### INFORMATION SHOWN
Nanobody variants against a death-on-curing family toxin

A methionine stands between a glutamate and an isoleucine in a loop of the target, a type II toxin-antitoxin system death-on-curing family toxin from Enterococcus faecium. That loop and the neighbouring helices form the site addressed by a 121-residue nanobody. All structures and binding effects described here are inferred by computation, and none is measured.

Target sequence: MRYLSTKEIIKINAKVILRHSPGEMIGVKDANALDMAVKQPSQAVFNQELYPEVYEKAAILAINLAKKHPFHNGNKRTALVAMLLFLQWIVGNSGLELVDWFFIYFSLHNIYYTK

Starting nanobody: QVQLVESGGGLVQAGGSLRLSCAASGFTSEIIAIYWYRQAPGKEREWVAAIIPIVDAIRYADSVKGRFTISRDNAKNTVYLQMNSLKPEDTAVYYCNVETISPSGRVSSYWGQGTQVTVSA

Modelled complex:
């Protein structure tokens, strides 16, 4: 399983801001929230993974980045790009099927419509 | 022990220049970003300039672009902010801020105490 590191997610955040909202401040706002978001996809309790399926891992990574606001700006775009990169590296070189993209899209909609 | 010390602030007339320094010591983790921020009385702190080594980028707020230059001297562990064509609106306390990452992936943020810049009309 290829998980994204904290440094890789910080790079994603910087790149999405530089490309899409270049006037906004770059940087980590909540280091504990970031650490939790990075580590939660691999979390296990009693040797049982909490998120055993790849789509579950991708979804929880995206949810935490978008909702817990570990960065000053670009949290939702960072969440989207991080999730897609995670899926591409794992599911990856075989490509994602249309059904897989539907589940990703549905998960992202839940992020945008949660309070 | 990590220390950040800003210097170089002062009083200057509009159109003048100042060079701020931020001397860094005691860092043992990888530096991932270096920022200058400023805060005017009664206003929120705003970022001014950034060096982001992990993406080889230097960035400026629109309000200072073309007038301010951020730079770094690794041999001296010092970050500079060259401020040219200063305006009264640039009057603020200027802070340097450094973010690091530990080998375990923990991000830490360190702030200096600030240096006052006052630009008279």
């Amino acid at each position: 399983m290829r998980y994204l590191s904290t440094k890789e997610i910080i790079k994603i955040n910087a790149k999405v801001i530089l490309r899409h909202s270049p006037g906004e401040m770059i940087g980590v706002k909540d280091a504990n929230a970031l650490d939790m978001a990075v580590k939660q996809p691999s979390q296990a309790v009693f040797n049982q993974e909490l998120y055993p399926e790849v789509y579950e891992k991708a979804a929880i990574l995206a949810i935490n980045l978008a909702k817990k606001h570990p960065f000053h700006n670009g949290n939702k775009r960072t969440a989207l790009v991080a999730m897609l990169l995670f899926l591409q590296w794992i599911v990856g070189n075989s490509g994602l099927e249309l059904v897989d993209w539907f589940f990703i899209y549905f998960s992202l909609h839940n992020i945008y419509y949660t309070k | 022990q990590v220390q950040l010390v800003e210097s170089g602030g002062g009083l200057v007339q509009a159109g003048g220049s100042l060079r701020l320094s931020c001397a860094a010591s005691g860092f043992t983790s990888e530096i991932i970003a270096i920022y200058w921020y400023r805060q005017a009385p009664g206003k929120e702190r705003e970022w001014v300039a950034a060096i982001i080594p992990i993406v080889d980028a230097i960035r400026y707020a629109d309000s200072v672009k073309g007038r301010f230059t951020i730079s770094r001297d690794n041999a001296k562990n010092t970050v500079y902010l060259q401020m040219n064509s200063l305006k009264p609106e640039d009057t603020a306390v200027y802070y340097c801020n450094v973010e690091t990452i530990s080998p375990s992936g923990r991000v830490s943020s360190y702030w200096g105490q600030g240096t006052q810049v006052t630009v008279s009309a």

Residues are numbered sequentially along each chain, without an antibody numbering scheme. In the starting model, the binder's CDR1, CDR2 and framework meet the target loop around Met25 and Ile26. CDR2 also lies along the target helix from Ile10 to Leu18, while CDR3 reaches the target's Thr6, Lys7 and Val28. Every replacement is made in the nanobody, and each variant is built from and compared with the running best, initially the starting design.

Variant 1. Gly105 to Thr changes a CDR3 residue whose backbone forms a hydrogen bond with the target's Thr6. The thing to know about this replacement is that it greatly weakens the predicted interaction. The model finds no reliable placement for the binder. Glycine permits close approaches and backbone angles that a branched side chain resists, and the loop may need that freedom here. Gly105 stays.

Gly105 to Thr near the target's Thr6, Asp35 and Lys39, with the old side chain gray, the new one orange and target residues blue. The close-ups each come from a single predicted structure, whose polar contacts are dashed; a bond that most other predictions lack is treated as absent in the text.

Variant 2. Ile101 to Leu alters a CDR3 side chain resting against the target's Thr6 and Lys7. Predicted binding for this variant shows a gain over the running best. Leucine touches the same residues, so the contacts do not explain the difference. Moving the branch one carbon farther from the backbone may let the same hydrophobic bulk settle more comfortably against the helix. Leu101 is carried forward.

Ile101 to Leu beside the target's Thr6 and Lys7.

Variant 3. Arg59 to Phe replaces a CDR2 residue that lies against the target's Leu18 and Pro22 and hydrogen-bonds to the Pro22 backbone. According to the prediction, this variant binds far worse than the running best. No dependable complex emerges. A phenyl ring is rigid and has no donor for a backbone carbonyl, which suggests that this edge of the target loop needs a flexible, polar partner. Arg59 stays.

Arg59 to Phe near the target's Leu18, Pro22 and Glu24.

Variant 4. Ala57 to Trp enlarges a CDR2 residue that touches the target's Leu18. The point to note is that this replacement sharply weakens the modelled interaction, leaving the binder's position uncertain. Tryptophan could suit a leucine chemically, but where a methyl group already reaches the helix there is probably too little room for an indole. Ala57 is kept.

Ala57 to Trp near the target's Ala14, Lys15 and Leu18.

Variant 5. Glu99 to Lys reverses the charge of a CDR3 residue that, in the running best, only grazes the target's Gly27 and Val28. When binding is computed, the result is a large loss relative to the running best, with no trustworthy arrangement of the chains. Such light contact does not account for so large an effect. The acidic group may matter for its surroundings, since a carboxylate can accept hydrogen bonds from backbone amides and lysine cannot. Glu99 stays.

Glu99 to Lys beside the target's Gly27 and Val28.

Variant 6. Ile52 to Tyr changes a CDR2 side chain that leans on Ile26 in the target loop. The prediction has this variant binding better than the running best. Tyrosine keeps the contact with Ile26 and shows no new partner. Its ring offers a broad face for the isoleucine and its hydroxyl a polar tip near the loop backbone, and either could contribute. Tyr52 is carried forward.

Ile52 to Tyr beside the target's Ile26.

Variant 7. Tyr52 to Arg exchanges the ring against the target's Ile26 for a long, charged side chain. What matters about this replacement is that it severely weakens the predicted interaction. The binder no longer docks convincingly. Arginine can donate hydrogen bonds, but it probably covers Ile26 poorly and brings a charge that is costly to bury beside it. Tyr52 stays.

==

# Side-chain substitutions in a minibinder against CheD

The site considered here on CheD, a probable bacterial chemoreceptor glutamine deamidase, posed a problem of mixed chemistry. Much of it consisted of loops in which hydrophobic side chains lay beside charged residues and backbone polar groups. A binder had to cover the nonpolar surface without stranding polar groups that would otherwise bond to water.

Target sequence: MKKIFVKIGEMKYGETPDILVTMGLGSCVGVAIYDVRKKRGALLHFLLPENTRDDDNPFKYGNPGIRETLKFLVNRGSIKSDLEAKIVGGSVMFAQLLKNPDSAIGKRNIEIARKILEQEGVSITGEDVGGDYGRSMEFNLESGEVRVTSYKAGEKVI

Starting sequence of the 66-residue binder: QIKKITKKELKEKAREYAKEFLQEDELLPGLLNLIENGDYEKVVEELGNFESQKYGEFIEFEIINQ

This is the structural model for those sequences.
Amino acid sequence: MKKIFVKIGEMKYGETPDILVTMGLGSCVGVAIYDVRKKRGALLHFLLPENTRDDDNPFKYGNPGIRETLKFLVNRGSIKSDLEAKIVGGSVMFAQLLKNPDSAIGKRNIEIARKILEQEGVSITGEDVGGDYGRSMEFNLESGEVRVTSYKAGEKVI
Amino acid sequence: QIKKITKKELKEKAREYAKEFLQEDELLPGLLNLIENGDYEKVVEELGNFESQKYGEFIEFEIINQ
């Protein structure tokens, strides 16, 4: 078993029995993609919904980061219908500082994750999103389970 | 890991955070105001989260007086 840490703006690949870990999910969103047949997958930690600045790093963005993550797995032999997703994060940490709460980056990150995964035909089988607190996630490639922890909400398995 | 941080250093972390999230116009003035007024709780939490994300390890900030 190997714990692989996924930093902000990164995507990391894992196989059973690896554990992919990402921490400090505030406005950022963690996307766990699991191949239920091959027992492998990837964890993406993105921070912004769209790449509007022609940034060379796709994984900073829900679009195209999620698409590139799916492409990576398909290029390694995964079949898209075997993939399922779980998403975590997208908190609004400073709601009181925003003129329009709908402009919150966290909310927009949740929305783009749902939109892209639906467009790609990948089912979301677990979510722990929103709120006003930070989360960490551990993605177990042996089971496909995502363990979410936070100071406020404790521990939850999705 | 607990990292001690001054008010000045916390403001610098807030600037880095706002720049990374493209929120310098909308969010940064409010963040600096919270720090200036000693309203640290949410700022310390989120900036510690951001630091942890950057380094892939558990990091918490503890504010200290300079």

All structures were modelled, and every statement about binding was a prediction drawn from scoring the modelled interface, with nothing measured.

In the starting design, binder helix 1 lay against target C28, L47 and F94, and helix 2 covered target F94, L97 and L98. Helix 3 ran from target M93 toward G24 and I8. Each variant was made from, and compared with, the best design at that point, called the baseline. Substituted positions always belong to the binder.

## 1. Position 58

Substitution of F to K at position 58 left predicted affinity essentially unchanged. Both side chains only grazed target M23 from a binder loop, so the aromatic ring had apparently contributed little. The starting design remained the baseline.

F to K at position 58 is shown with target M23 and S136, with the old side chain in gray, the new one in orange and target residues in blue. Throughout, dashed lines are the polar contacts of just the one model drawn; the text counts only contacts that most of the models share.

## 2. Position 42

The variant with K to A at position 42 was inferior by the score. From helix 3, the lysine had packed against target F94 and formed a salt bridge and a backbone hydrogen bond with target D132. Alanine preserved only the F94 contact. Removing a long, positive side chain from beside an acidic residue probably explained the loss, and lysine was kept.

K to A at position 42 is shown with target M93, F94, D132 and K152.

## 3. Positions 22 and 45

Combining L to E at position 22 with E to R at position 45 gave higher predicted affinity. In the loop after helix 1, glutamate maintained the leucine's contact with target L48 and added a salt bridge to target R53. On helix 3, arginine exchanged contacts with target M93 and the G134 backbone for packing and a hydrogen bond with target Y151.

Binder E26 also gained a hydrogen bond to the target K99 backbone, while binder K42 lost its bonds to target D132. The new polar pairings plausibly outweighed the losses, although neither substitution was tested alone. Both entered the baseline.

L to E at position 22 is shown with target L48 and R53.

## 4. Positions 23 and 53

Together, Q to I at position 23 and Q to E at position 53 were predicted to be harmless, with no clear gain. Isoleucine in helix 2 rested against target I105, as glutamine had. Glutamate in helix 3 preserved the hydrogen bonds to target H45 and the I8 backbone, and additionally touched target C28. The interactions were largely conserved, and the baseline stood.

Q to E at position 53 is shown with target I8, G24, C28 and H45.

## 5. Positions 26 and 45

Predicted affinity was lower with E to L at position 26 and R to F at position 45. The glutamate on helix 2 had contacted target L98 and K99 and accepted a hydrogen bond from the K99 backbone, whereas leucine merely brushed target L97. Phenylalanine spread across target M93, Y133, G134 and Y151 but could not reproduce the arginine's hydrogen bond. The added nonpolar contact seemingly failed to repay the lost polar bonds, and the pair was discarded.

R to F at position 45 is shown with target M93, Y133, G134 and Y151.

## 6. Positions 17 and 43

### YOUR GOAL
Your answer should be the lines above, from the line containing "Variant 5. Glu99" up to and including the line containing "Glu99 to Lys beside", reproduced exactly and with nothing else.

### RESPONSE
Variant 5. Glu99 to Lys reverses the charge of a CDR3 residue that, in the running best, only grazes the target's Gly27 and Val28. When binding is computed, the result is a large loss relative to the running best, with no trustworthy arrangement of the chains. Such light contact does not account for so large an effect. The acidic group may matter for its surroundings, since a carboxylate can accept hydrogen bonds from backbone amides and lysine cannot. Glu99 stays.

Glu99 to Lys beside the target's Gly27 and Val28.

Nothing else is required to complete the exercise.